What to do:
In the data below, find the line containing "I66V among target L23, R29, Q57 and Y59." and the line containing "Does V65S weaken binding?", then reproduce them and every line between, exactly. Omit pictures.

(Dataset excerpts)
*-*-*
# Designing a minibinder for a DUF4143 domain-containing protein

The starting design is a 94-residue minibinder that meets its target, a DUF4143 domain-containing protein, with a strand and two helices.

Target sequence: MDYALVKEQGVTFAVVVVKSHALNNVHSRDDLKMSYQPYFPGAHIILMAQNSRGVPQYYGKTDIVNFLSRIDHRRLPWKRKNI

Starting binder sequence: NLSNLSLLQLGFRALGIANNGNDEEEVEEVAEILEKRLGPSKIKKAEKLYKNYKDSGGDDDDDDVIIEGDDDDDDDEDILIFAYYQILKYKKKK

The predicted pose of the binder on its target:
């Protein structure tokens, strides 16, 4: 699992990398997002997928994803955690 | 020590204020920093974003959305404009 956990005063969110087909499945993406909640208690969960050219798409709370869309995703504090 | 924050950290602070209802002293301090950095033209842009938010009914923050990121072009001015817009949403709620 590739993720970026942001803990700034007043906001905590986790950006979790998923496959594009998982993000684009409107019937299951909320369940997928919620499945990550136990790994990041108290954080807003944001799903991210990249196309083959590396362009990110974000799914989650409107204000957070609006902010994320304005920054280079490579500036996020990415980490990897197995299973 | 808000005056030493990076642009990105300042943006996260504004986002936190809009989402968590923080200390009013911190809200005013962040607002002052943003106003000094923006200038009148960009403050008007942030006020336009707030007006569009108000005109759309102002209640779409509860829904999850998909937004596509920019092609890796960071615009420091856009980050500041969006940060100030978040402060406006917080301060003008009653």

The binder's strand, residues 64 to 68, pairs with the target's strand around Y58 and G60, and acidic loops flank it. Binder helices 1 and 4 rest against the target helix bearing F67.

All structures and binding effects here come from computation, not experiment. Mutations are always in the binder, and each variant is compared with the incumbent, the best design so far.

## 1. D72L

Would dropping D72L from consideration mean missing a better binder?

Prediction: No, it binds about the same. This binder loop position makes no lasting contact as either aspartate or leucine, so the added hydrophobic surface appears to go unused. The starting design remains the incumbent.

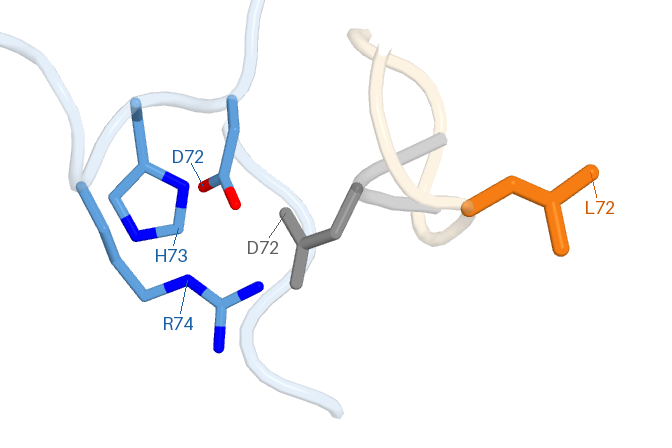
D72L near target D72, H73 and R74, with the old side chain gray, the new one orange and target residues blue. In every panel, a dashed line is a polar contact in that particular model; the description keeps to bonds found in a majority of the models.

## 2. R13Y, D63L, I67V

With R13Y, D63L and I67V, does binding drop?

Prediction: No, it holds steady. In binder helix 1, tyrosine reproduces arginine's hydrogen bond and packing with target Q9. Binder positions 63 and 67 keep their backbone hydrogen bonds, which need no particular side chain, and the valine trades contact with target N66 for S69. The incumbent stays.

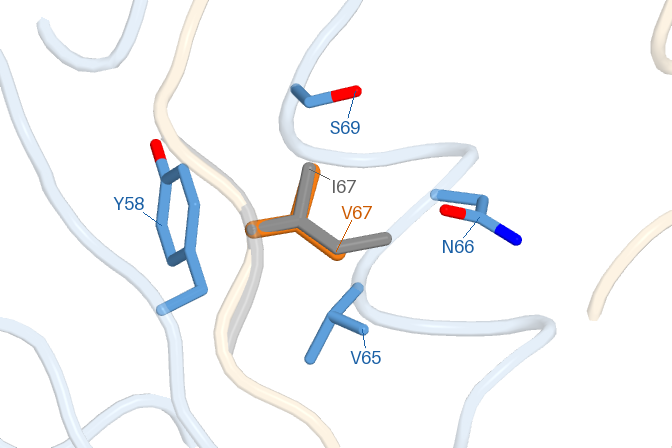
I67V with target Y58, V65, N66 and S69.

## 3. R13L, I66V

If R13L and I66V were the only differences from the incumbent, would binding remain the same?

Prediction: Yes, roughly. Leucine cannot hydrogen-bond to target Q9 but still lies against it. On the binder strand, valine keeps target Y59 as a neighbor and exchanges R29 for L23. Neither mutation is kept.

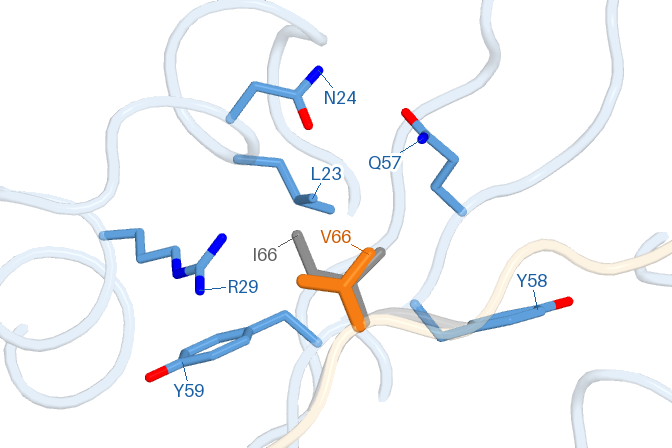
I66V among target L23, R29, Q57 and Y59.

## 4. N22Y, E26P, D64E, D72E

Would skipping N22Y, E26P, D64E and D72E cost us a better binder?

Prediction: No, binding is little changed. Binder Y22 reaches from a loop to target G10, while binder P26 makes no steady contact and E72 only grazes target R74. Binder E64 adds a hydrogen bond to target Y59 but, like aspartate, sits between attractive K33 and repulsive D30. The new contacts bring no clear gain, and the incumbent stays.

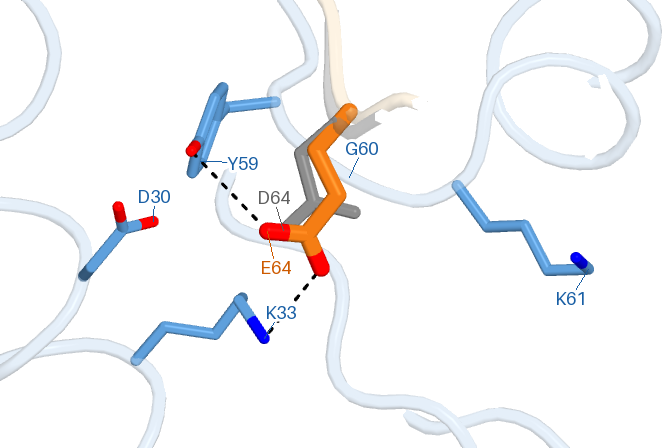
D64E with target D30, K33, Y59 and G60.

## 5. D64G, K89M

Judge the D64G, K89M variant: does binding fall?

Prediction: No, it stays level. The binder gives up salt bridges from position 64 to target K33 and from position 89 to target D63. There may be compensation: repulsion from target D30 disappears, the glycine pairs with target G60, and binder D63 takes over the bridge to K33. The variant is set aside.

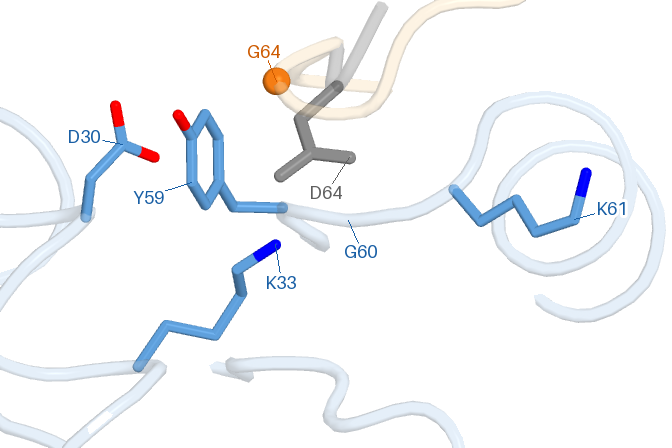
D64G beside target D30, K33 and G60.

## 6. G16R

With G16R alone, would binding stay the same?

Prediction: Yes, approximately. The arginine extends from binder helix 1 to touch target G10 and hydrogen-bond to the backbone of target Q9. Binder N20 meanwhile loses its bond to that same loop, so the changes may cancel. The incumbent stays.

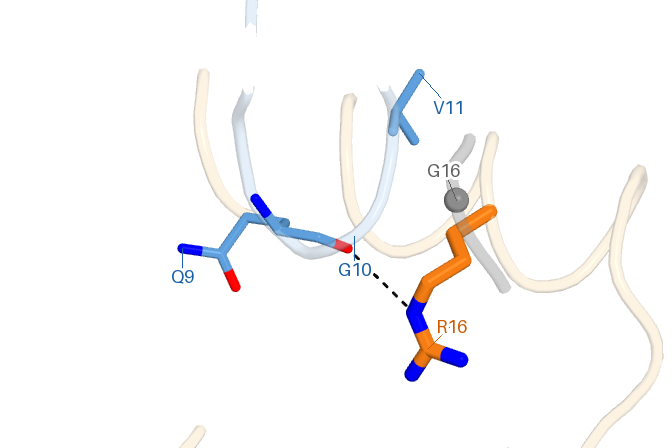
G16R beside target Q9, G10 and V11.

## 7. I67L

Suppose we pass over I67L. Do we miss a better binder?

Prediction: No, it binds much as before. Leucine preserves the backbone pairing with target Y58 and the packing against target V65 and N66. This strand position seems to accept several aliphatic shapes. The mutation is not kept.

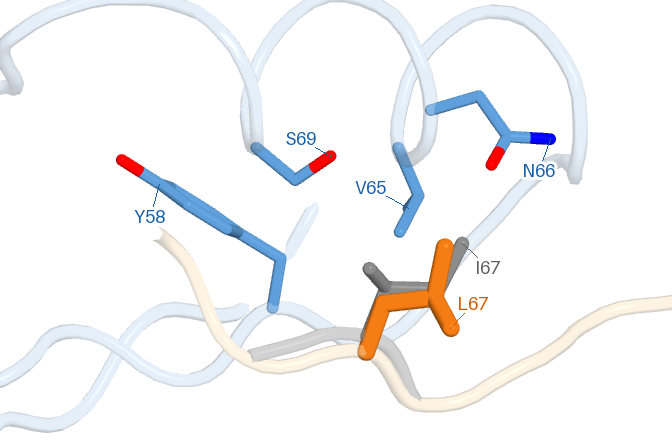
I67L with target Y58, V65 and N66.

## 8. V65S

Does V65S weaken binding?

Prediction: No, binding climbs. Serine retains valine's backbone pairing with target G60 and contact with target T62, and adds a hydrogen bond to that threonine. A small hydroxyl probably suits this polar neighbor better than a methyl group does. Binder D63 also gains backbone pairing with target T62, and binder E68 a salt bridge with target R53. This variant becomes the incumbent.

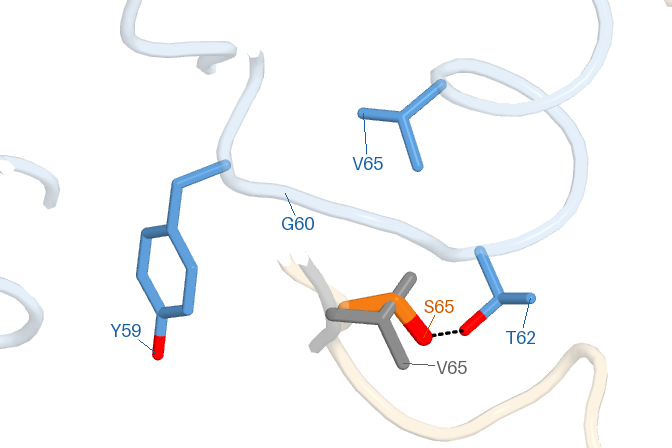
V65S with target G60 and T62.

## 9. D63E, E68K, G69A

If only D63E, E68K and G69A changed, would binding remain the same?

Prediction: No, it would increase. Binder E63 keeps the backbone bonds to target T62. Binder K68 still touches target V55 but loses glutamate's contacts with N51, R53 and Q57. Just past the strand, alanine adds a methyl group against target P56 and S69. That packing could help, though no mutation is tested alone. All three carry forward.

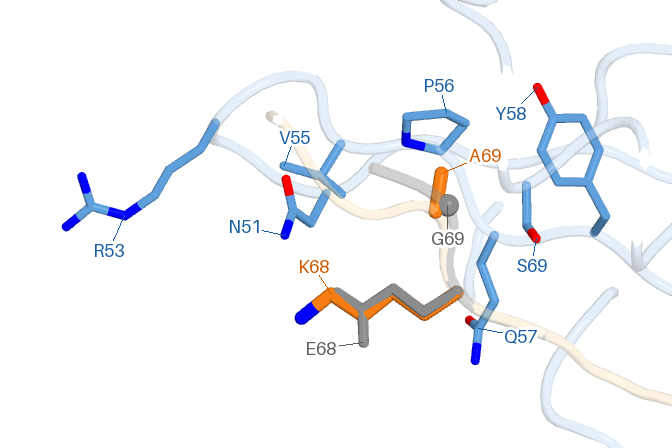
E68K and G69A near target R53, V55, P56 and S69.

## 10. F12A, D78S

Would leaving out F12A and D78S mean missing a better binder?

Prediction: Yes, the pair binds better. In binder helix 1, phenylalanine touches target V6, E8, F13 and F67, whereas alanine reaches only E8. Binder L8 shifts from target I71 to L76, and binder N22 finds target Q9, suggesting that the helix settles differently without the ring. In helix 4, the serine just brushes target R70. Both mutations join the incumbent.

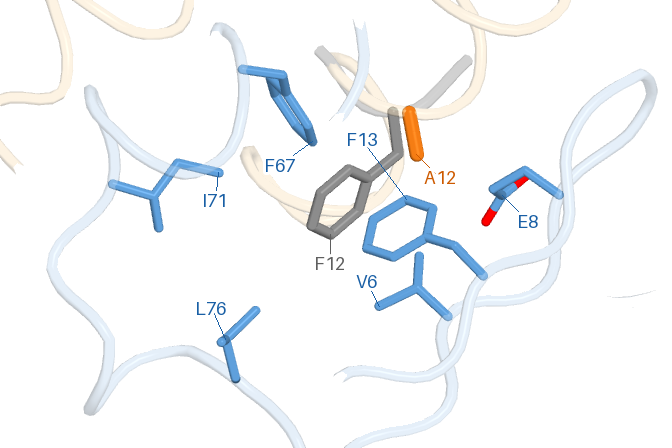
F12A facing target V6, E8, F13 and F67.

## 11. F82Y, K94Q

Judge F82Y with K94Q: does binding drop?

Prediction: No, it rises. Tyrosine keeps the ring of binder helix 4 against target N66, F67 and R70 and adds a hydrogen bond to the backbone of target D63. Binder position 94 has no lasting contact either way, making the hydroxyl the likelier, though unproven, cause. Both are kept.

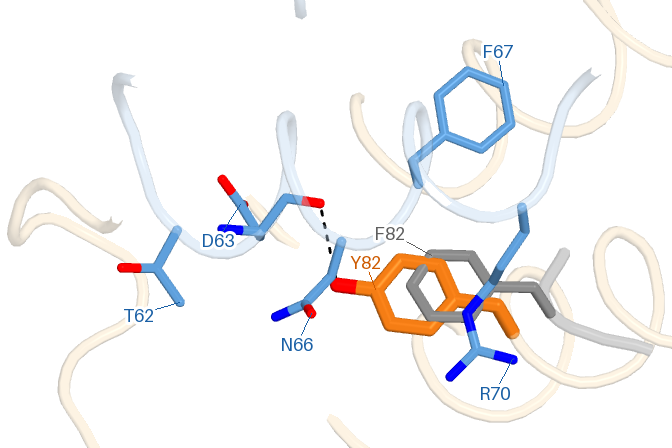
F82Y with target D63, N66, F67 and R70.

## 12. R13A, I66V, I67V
*-*-*
Output of the exercise:
I66V among target L23, R29, Q57 and Y59.

## 4. N22Y, E26P, D64E, D72E

Would skipping N22Y, E26P, D64E and D72E cost us a better binder?

Prediction: No, binding is little changed. Binder Y22 reaches from a loop to target G10, while binder P26 makes no steady contact and E72 only grazes target R74. Binder E64 adds a hydrogen bond to target Y59 but, like aspartate, sits between attractive K33 and repulsive D30. The new contacts bring no clear gain, and the incumbent stays.

D64E with target D30, K33, Y59 and G60.

## 5. D64G, K89M

Judge the D64G, K89M variant: does binding fall?

Prediction: No, it stays level. The binder gives up salt bridges from position 64 to target K33 and from position 89 to target D63. There may be compensation: repulsion from target D30 disappears, the glycine pairs with target G60, and binder D63 takes over the bridge to K33. The variant is set aside.

D64G beside target D30, K33 and G60.

## 6. G16R

With G16R alone, would binding stay the same?

Prediction: Yes, approximately. The arginine extends from binder helix 1 to touch target G10 and hydrogen-bond to the backbone of target Q9. Binder N20 meanwhile loses its bond to that same loop, so the changes may cancel. The incumbent stays.

G16R beside target Q9, G10 and V11.

## 7. I67L

Suppose we pass over I67L. Do we miss a better binder?

Prediction: No, it binds much as before. Leucine preserves the backbone pairing with target Y58 and the packing against target V65 and N66. This strand position seems to accept several aliphatic shapes. The mutation is not kept.

I67L with target Y58, V65 and N66.

## 8. V65S

Does V65S weaken binding?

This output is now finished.